RECORDS FOR THIS EXERCISE section start
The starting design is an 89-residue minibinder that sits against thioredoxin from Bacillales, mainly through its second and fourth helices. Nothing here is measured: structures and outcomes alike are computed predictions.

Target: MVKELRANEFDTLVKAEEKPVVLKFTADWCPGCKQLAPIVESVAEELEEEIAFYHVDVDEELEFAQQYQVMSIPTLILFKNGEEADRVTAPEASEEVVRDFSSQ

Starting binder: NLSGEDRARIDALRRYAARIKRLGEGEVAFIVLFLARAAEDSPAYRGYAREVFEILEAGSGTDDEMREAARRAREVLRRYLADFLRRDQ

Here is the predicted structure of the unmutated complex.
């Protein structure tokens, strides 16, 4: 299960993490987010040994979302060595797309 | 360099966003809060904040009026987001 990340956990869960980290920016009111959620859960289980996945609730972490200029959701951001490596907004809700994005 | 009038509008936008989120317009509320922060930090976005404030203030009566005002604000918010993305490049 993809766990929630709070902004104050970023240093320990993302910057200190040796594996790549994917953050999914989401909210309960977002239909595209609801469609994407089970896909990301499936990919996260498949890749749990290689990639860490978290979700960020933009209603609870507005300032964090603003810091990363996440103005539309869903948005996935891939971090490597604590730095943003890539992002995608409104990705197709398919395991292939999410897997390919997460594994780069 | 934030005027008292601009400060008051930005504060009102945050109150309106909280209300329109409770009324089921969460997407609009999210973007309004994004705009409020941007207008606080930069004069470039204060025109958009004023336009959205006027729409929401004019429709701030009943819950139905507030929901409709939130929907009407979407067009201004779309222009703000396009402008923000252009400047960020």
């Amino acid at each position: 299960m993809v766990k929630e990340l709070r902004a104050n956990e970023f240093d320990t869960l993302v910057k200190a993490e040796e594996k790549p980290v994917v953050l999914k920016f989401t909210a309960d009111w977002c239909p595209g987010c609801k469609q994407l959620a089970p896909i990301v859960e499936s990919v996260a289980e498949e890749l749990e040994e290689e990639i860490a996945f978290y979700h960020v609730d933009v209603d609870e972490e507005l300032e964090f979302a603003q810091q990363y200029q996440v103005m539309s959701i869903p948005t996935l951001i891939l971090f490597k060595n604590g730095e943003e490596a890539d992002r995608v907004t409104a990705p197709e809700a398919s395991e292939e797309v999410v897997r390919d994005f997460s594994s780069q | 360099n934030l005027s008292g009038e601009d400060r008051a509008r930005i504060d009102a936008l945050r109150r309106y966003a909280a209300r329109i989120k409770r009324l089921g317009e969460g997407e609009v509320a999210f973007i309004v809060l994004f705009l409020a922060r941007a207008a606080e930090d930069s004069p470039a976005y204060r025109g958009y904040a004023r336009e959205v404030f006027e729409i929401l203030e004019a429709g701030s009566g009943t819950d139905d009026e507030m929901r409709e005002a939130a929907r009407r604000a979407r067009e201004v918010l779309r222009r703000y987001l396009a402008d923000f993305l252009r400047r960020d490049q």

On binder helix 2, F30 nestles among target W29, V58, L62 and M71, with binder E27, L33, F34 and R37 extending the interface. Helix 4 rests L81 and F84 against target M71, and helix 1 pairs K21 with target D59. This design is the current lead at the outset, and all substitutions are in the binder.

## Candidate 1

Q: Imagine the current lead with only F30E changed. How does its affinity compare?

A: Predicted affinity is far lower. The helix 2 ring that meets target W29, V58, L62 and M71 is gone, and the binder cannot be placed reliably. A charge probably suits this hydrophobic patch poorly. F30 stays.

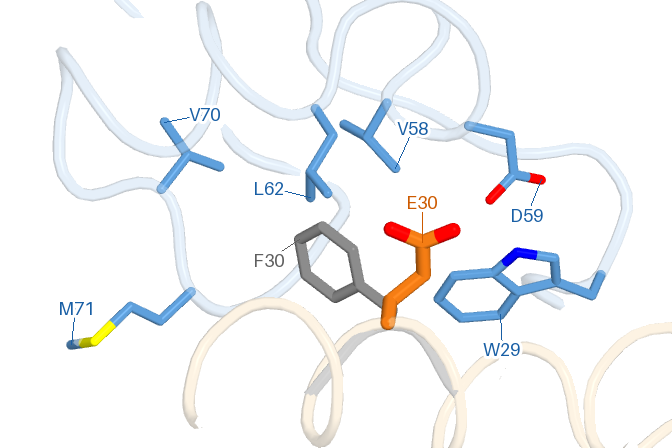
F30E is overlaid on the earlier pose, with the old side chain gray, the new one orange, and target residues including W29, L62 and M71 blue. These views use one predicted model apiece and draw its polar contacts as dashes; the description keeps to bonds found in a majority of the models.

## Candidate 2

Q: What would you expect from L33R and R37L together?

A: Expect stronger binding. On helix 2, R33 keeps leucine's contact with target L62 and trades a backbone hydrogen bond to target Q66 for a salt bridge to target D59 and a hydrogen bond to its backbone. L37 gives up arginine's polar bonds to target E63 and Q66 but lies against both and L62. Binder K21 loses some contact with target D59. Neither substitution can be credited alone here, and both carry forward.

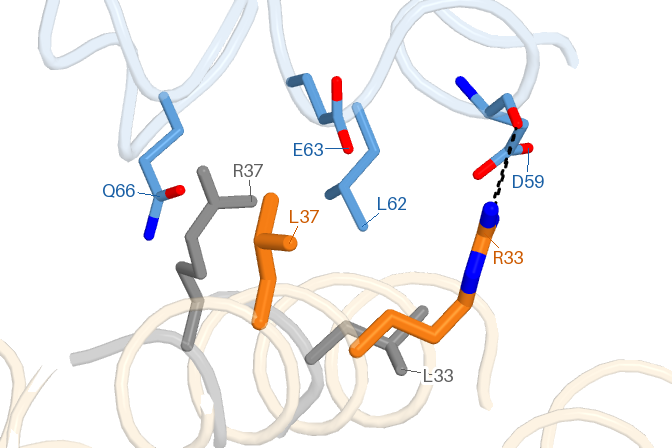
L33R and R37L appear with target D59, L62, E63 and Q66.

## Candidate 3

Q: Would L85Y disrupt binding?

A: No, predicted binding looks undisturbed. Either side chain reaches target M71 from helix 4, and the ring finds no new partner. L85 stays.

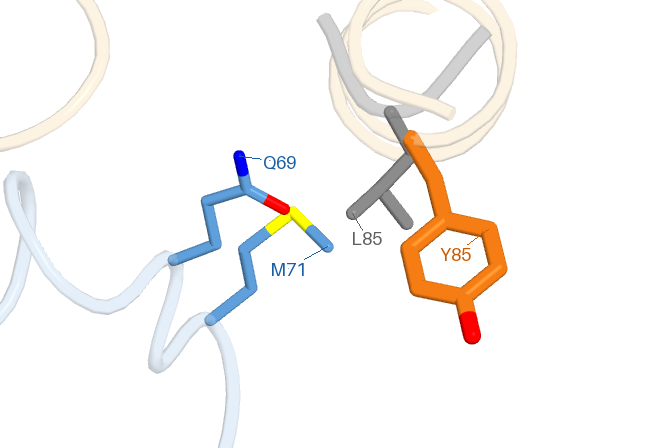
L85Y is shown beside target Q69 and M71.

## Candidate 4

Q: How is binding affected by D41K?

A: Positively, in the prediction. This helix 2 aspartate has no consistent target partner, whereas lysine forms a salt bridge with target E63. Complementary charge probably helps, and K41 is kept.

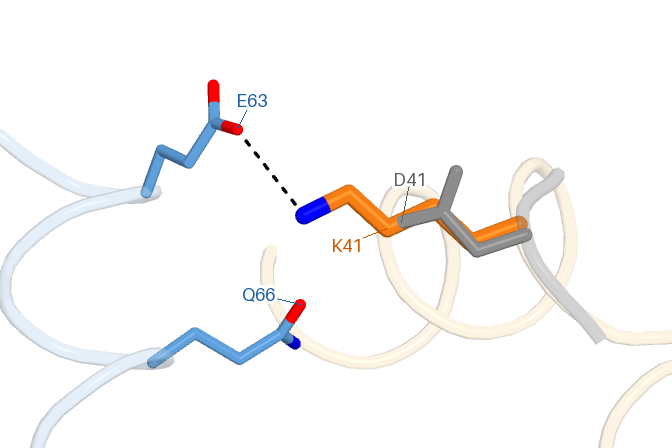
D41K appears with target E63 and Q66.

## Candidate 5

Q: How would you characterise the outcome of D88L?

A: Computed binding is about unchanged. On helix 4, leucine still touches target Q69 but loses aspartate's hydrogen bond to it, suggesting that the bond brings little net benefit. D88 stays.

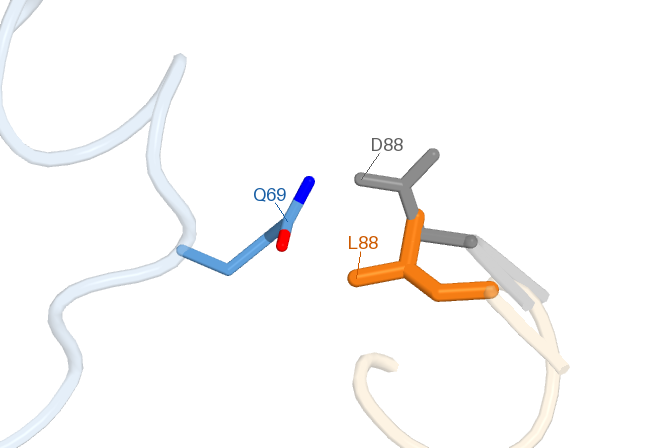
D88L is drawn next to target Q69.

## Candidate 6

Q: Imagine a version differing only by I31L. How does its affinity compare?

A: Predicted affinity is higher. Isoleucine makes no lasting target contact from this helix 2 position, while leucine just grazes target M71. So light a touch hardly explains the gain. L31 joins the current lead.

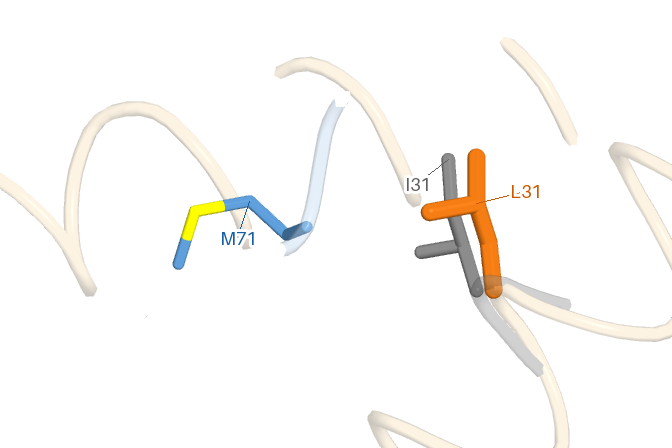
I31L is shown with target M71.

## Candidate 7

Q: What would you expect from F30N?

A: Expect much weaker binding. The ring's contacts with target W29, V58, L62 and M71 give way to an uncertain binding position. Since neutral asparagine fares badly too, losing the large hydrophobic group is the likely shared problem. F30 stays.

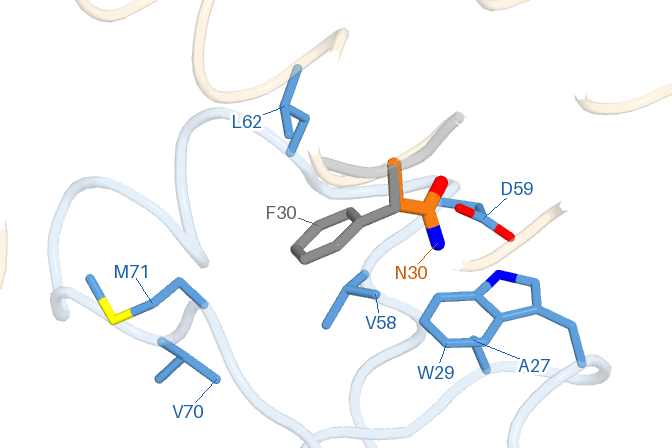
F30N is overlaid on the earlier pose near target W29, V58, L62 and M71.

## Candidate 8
RECORDS FOR THIS EXERCISE section end
* YOUR OBJECTIVE
Report each line in the preceding entries that holds the string "probably".

* ANSWER TO THE EXERCISE
A: Predicted affinity is far lower. The helix 2 ring that meets target W29, V58, L62 and M71 is gone, and the binder cannot be placed reliably. A charge probably suits this hydrophobic patch poorly. F30 stays.
A: Positively, in the prediction. This helix 2 aspartate has no consistent target partner, whereas lysine forms a salt bridge with target E63. Complementary charge probably helps, and K41 is kept.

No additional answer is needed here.